We too hope the arc can bend toward justice, but clearly it’s at best a jagged arc. Presidents and lawmakers in both parties over the past 15 years have failed to make the U.S. a party to the Convention on Cluster Munitions. This puts us in the company of nations like China, Egypt, Iran, Israel, and North Korea. There have been pushes to take action, but they’ve not found success. Last year, 11 Democratic members of Congress wrote a letter to Biden urging him to adopt a policy to block production and exportation of cluster bombs. And this year there have been efforts by a few Democratic and Republican representatives to block the U.S. from exporting cluster munitions, but they’ve failed to gain enough support.
So the U.S. keeps a massive stockpile of cluster munitions and is throwing them into an active warzone. All of this stands in stark contrast to what Biden promised to do as president.
As he stood in Wilmington, Delaware, to officially accept the Democratic Party’s nomination for president on Aug. 20, 2020, Biden delivered an optimistic, moralistic vision that “love is more powerful than hate, hope is more powerful than fear, light is more powerful than dark.”
“May history be able to say that the end of this chapter of American darkness began here tonight as love and hope and light joined in the battle for the soul of the nation,” he added.
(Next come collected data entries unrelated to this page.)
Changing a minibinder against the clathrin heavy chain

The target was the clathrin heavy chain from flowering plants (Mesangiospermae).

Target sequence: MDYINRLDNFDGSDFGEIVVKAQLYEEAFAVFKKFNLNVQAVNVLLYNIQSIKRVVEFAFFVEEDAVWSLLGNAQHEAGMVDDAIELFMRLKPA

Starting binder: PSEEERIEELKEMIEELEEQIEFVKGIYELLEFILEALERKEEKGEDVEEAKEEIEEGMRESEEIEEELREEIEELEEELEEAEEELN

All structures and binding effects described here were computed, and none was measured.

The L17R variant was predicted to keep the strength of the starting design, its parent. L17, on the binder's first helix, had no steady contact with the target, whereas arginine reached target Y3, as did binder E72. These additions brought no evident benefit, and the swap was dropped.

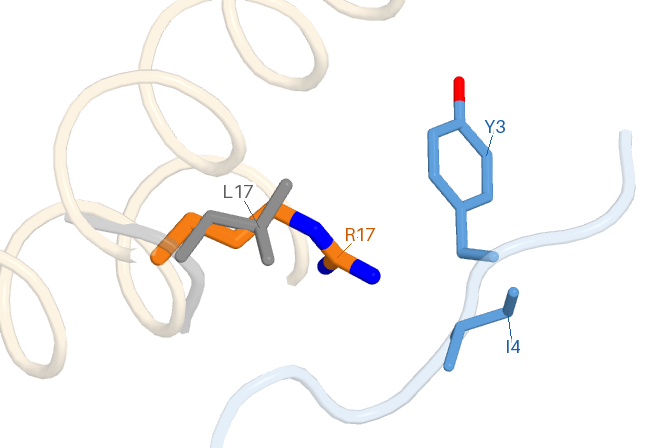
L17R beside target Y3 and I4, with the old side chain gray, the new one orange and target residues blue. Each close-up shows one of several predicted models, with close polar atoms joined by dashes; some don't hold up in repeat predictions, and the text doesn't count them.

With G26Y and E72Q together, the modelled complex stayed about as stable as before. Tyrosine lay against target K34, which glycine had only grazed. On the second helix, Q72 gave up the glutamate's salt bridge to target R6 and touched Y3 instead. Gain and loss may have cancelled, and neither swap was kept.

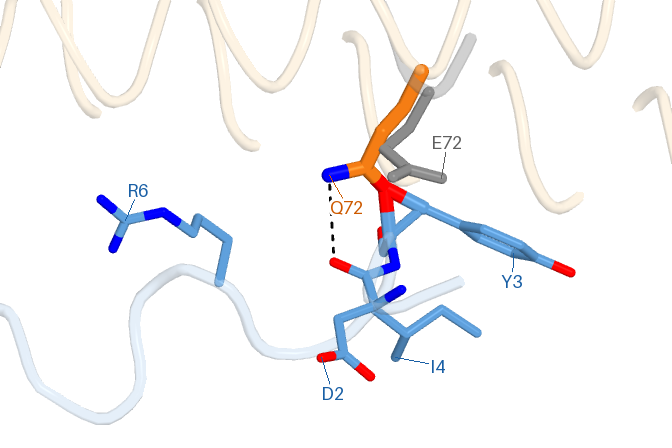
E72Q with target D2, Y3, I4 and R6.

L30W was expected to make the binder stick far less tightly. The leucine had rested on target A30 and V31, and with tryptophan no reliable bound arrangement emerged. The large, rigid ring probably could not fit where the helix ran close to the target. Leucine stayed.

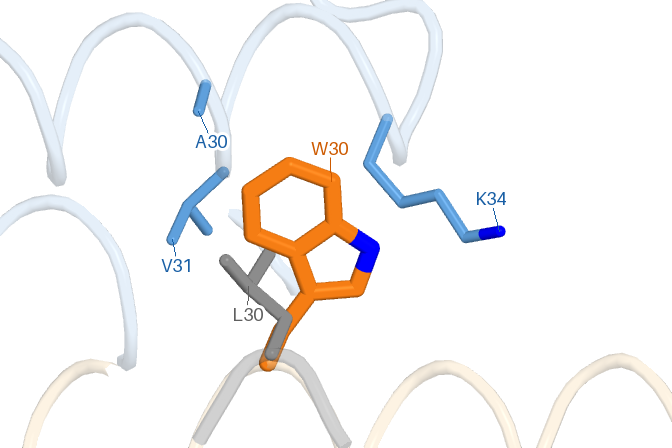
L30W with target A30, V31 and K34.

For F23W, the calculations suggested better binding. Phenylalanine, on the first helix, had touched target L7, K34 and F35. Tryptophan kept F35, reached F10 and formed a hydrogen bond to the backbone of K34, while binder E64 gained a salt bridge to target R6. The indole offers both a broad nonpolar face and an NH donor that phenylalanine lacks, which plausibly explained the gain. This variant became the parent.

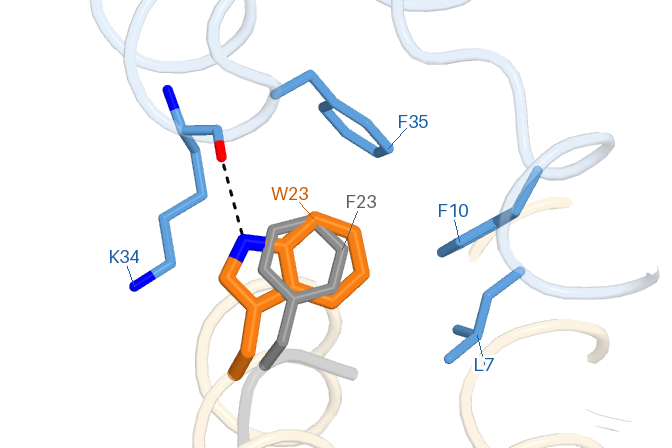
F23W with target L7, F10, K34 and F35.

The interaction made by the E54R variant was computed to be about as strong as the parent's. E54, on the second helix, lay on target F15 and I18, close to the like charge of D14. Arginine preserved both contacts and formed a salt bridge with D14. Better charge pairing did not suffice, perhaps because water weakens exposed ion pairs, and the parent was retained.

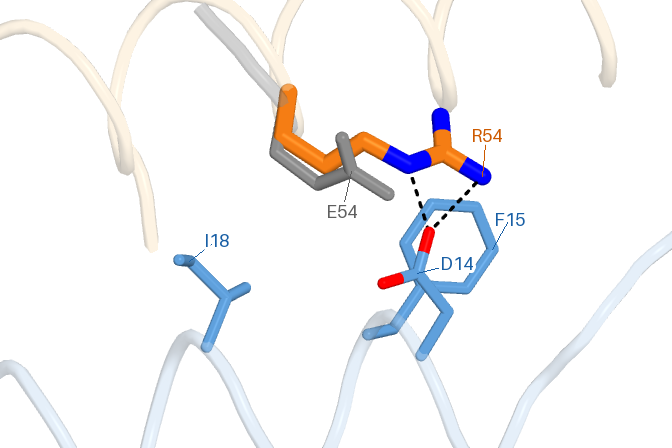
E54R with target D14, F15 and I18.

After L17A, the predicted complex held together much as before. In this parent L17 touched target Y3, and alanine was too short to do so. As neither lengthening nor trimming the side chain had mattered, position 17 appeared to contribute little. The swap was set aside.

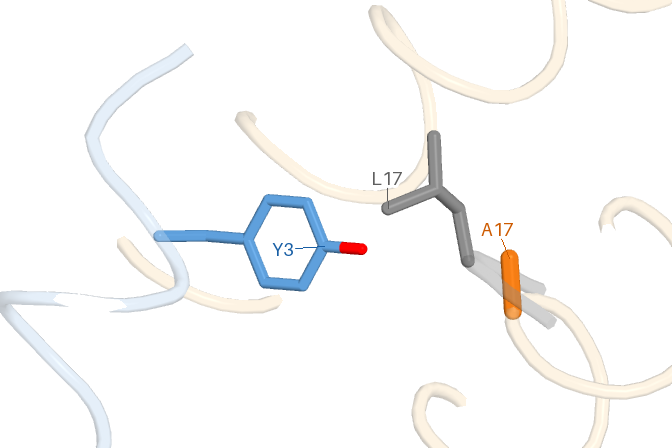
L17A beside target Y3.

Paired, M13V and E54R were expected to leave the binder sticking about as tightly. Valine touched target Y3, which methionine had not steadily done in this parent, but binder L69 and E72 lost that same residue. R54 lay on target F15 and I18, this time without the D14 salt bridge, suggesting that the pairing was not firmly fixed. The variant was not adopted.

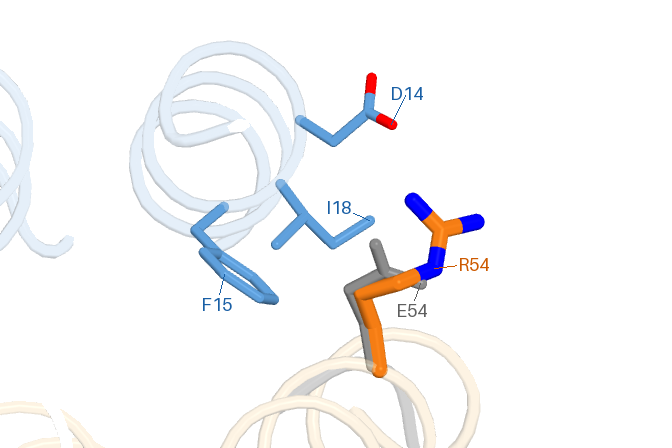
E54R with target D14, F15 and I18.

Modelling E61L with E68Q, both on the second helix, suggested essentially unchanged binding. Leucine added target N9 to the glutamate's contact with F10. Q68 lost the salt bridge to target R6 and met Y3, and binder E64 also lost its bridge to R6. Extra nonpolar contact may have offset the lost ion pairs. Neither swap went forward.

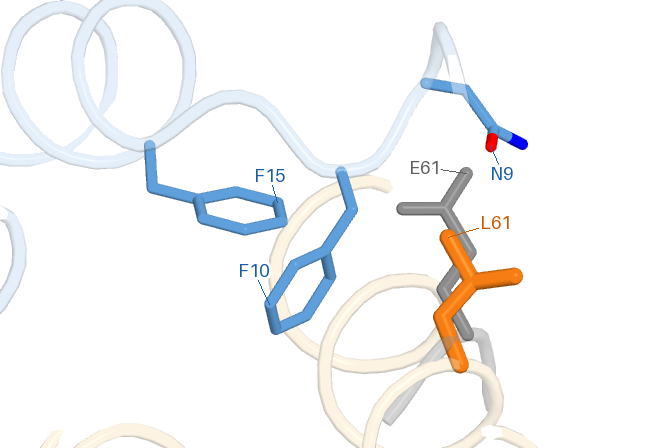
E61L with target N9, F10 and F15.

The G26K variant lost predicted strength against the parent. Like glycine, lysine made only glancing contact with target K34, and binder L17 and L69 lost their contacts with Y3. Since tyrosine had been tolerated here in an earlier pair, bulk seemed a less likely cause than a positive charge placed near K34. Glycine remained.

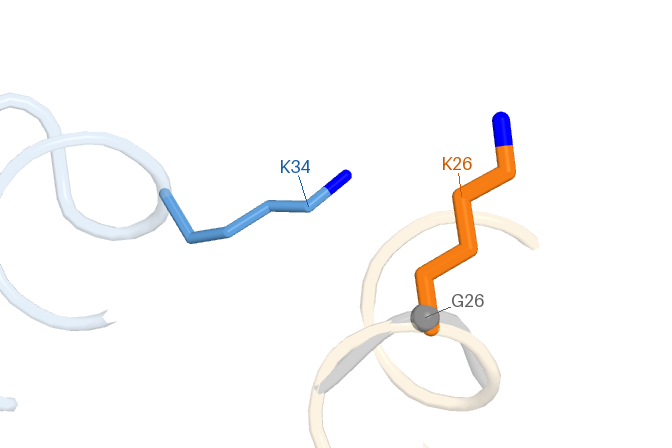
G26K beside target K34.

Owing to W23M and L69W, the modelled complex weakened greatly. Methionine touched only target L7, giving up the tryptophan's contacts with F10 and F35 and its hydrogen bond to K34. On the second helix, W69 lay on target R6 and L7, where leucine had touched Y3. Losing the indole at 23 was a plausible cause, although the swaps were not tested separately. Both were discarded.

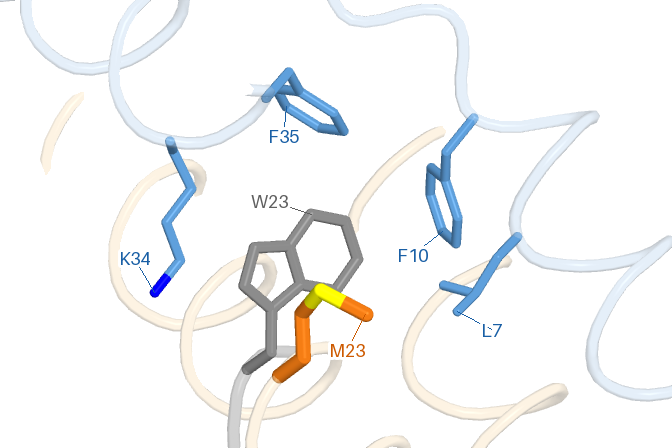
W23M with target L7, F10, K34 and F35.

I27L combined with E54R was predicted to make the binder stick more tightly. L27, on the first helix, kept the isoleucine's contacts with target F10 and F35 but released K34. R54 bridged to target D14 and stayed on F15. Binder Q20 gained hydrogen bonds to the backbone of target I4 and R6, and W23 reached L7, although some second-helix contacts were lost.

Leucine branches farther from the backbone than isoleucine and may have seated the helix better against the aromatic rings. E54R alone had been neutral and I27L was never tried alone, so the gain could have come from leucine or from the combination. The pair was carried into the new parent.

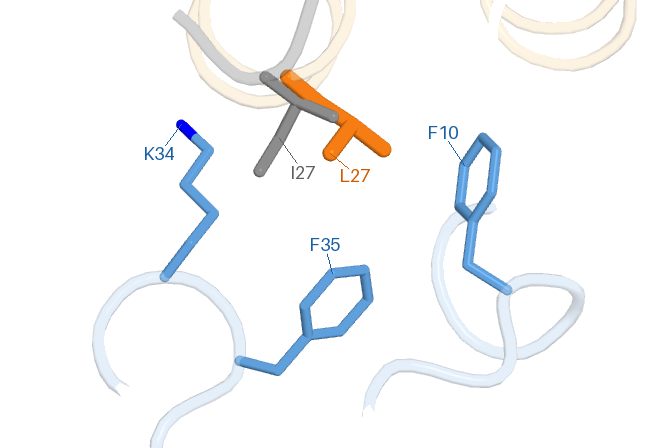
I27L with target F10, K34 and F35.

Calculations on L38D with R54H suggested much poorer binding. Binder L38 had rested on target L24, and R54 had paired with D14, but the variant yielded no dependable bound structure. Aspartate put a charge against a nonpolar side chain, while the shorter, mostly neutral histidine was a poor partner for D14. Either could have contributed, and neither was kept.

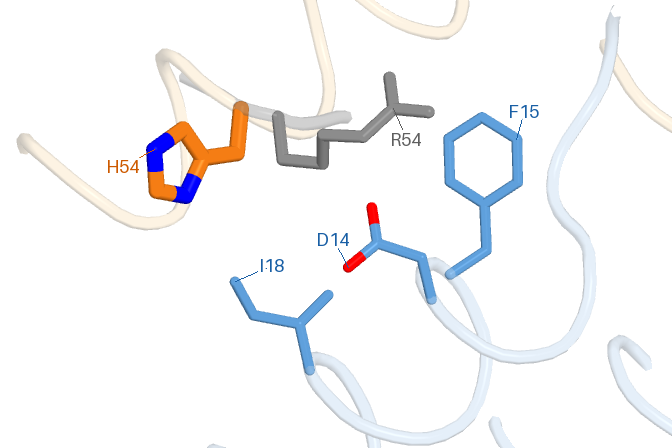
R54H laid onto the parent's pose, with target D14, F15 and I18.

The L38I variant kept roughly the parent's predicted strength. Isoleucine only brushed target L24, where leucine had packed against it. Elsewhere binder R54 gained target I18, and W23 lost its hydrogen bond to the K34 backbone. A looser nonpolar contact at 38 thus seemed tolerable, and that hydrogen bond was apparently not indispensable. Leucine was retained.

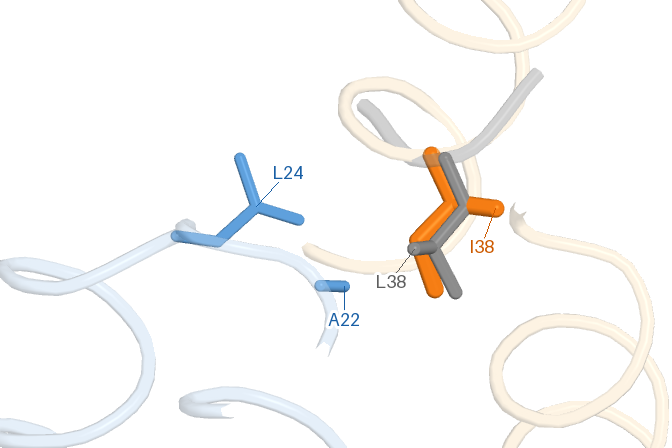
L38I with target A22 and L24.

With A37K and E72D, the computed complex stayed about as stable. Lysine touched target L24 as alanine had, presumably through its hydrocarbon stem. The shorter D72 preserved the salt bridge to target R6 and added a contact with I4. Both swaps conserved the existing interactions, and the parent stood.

Biden often invoked that kind of language, with “battle for the soul of the nation” serving as one of his campaign’s key slogans in speeches, on podium signs, and on banners. He’s returned to that language since then as well. For instance, his Sept. 1, 2022, speech in front of Independence Hall in Philadelphia, as he took aim at Donald Trump and the Capitol insurrection as the midterm elections heated up was titled “Battle for the Soul of the Nation.”
So it’s fair to use his own words to judge his decision to ship cluster munitions to Ukraine even though such bombs are unethical and violate international standards. If this is the state of the nation’s soul, then it’s not well. And when this is done in our names by our government with our money, then it should not be well with our souls.